## EXERCISE OBJECTIVE
Wherever the string "changes" turns up in the data, copy the whole line.

## GIVEN INFORMATION

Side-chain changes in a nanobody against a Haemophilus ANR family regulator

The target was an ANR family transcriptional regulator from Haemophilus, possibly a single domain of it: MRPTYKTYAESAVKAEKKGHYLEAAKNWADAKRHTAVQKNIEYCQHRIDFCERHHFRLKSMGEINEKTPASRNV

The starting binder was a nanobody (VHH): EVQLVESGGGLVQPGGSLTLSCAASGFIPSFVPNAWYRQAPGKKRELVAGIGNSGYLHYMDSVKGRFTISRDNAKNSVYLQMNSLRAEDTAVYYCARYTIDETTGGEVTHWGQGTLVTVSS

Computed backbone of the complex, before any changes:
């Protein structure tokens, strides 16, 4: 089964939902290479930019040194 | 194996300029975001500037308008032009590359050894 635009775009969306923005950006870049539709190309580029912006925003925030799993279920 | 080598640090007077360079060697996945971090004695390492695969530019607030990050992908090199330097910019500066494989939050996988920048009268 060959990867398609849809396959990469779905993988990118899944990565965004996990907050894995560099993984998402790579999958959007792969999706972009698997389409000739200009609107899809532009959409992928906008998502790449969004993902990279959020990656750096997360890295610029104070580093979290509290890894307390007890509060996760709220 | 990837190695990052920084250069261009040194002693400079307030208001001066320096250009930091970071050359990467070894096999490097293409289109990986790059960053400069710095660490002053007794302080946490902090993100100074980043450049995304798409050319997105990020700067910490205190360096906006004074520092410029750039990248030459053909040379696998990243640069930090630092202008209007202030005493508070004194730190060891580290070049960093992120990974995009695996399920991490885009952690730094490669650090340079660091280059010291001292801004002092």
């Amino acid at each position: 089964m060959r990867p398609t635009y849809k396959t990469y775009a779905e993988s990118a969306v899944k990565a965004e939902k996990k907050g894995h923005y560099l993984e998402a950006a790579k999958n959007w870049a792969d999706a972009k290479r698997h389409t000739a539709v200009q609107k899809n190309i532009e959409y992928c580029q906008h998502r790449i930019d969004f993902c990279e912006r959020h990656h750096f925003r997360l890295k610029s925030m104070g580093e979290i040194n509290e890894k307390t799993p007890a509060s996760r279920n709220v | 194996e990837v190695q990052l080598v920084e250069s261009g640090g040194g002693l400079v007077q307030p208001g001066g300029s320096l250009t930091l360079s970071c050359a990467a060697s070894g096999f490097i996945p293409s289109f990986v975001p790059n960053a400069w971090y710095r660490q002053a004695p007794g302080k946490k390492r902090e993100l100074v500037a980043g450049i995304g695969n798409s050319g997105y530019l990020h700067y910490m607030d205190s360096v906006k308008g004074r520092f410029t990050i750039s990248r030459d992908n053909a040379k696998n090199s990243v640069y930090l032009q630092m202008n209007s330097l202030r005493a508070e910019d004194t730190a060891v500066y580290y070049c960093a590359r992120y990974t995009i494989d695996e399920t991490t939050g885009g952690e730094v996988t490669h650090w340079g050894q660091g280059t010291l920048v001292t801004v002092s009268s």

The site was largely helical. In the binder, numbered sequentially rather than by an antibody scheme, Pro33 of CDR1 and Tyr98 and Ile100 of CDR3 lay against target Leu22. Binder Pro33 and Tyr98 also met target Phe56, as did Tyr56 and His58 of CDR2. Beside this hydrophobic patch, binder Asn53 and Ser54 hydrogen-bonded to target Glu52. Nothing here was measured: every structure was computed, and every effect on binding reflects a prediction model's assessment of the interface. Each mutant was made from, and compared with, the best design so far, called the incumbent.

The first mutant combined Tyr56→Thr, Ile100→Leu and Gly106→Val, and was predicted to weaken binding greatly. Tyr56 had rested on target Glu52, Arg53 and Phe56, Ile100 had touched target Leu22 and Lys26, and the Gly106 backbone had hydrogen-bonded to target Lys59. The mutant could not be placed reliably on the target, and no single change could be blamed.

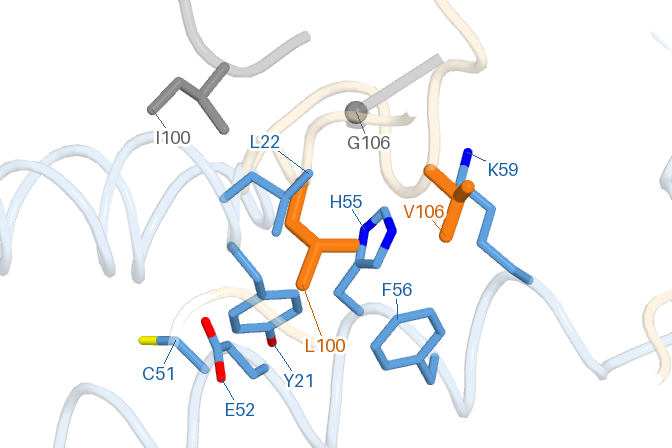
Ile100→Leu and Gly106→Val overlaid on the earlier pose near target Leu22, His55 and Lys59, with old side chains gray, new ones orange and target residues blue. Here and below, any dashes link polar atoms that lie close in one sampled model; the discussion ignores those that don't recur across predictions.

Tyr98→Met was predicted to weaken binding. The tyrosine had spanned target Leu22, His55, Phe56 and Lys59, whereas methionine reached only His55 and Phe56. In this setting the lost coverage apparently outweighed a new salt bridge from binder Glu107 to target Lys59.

## SOLUTION TO THIS PROBLEM
Side-chain changes in a nanobody against a Haemophilus ANR family regulator
Computed backbone of the complex, before any changes:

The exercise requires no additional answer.